Vanaf dat moment namen we ons voor om niet alleen een natuurtuinbeweging te starten, maar ons ook in te zetten voor een natuurrijke omgeving die geschikt is voor veelzijdig gebruik door kinderen. Dat kon natuurlijk op veel locaties, maar de directe schoolomgeving leek ons nog steeds een bijzonder voor de hand liggende plek, omdat alle kinderen daar tenslotte dagelijks, het hele jaar door, komen.
Schoolnatuurtuinen
In 1990 raakten we betrokken bij de Groningse Werkgroep Schoolnatuurtuinen. Zoals vaker in ons leven gingen we eerst maar eens inventariseren welke schoolnatuurtuinen er inmiddels, behalve dus in Zwitserland, nog meer waren ontstaan. We vonden er veel in Duitsland. Daar waren al hele campagnes geweest om de schoolomgeving te vergroenen. Maar ook Nederland kende vroege voorbeelden. We brachten ze in kaart en keken of we al wat konden zeggen over faal- en succesfactoren.
Wij maakten binnen deze werkgroep lesmateriaal voor schoolnatuurtuinen en dachten mee in concepten om de ‘schoolnatuurtuin’ verder over Nederland te verspreiden. Door gebrek aan (financiële) ondersteuning stagneerden de plannen, maar we lieten het idee niet los. We publiceerden o.a. dit artikel in Oase, om ons enthousiasme over het ‘Zwitserse model’ met de Oaselezers te delen. En we besloten om er voor te zorgen dat in het Oasebestuur ook altijd een pedagoog met een groen hart zou zitten, die ons kon steunen in de wens juist ook dit aspect van het natuurrijke tuinieren te bevorderen. Dat waren achtereenvolgens Marjan Margadant-van Arcken en Kees Both. Twee kanjers op dit gebied!
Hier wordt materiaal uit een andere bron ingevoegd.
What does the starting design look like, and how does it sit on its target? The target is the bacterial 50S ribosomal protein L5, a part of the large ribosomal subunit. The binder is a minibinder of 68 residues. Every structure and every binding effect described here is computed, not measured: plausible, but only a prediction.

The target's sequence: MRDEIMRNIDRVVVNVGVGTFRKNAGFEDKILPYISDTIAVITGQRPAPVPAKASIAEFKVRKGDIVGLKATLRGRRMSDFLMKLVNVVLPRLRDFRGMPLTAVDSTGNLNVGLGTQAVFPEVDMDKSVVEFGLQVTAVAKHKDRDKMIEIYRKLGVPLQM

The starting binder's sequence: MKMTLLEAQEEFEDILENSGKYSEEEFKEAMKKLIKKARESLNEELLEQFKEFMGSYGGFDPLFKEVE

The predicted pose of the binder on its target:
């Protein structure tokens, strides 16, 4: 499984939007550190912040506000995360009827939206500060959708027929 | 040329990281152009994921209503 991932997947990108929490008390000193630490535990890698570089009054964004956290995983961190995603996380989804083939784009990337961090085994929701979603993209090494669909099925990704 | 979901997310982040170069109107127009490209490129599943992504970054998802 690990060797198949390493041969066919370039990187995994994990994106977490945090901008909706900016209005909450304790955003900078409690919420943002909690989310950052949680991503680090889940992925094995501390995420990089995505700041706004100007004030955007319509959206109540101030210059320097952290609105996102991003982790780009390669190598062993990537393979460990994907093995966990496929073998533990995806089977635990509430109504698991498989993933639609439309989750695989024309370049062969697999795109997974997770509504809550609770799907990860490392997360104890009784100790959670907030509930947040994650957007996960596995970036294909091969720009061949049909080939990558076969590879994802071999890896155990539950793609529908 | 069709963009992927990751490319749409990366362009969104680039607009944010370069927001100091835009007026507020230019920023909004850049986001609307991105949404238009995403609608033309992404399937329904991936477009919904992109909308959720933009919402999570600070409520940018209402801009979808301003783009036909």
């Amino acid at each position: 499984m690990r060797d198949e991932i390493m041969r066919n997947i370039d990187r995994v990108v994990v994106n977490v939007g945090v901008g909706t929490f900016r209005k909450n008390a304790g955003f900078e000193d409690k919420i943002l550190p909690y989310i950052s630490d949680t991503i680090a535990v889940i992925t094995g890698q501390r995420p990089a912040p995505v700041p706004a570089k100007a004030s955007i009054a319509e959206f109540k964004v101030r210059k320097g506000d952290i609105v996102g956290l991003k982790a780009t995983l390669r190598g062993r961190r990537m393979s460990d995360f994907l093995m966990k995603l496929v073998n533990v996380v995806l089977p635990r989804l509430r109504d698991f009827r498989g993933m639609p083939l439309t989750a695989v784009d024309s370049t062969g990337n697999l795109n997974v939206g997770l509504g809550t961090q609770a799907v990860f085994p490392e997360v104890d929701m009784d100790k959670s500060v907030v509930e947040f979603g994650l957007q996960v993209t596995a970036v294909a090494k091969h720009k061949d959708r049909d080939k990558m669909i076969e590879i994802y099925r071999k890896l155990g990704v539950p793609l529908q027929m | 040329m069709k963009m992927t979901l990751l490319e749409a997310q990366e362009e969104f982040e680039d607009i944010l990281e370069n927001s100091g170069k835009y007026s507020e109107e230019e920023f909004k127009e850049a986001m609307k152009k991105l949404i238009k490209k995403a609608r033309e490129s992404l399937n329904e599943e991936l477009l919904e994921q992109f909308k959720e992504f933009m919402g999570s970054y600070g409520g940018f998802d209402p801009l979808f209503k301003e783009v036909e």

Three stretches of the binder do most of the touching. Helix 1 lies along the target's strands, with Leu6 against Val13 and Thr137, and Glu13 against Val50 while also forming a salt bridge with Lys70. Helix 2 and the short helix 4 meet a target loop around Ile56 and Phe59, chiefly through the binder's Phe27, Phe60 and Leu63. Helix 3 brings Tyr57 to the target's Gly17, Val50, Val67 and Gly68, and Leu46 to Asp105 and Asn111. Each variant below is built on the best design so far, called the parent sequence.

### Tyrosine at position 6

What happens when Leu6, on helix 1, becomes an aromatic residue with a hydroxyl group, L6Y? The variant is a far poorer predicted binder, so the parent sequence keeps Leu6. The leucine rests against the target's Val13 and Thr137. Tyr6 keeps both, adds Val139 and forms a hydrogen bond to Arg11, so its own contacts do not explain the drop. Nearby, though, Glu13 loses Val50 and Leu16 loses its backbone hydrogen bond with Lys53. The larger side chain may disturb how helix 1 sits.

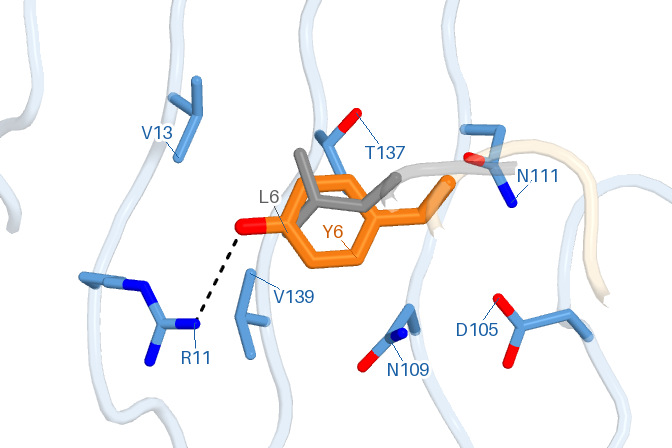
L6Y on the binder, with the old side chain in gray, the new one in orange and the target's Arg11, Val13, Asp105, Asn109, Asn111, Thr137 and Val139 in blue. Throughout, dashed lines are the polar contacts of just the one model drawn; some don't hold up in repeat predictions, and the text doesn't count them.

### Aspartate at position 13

Eind jaren 1990 waren we, samen met Marjan en Kees, nauw betrokken bij twee onderzoeksprojecten Bloeiend en boeiend en Leven met verschillen. We kregen er steeds beter zicht op welke factoren cruciaal zijn om een schoolnatuurtuin tot een succes te maken. Bijzonder was het om van dichtbij mee te maken hoe een Brabantse school (Sint Jozefschool in Den Dungen), door een goed geslaagd ontwerp van Willem Iven, de eerste prijs won in een provinciale wedstrijd. De initiatiefnemer, Nol Trum, schreef over dit boeiende project in 2000 twee interessante artikelen, die we graag publiceerden in Oase.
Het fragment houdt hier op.